33. The method of claim 31, wherein the C1q inhibitor and the anti-cancer agent are administered concomitantly.

34. The method of claim 31, wherein the cancer is selected from the group consisting of bladder cancer, pancreatic cancer, lung cancer, kidney cancer, sarcoma, breast cancer, brain cancer, colon cancer, liver cancer, stomach cancer, ovarian cancer, prostate cancer, testicular cancer, and melanoma.

35. A method of treating ischemia reperfusion, comprising:

administering to a subject with ischemia reperfusion or at risk thereof a C1q inhibitor in an amount effective to treat ischemia reperfusion, wherein the ischemia reperfusion is not cardiac or gastrointestinal ischemia reperfusion.

36. The method of claim 35, wherein the ischemia reperfusion occurs in the brain, lungs, kidneys or skeletal muscle.

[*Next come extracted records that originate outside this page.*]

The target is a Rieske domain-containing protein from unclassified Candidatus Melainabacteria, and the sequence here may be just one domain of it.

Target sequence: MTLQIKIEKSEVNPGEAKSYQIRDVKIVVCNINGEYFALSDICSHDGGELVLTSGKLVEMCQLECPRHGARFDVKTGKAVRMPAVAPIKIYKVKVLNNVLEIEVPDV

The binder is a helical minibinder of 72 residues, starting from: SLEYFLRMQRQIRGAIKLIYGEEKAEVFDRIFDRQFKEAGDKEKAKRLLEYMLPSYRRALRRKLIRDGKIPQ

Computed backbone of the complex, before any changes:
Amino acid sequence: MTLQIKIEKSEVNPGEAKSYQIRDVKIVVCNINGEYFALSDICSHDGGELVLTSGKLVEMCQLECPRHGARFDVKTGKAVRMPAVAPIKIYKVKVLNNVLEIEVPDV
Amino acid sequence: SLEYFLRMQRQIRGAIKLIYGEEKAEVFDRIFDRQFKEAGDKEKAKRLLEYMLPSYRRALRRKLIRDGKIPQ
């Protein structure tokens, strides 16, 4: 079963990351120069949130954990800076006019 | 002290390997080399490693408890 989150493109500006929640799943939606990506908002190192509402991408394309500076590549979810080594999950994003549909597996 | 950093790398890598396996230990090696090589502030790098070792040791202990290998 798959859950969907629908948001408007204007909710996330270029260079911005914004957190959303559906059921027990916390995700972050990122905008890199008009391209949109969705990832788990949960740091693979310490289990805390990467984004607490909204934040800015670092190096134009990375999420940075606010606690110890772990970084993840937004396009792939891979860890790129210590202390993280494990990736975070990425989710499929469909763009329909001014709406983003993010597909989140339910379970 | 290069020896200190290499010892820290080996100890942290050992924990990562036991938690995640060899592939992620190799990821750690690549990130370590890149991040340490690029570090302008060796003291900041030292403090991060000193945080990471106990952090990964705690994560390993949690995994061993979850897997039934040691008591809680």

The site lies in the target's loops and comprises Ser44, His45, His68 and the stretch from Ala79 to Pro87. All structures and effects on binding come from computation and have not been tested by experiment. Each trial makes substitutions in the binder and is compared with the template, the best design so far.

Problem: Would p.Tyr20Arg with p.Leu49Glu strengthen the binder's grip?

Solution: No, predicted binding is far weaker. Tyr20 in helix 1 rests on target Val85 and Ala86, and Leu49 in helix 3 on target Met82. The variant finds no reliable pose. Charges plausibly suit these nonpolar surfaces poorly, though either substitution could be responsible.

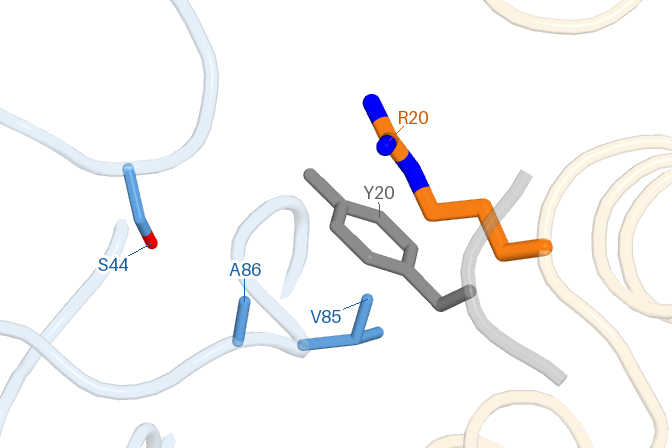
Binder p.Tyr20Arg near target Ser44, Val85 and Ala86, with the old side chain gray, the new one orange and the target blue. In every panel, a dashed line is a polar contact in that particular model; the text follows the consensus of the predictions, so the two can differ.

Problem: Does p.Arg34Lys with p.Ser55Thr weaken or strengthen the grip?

37. The method of claim 35, wherein the C1q inhibitor is the isolated C1q binding peptide of the compositions according to claim 15.

38. A method for detecting the presence of C1q in a sample comprising:

contacting the sample with an isolated C1q binding peptide according to claim 3, and

detecting the isolated C1q binding peptide-C1q complex, wherein the presence of a complex in the sample is indicative of the presence of C1q in the sample.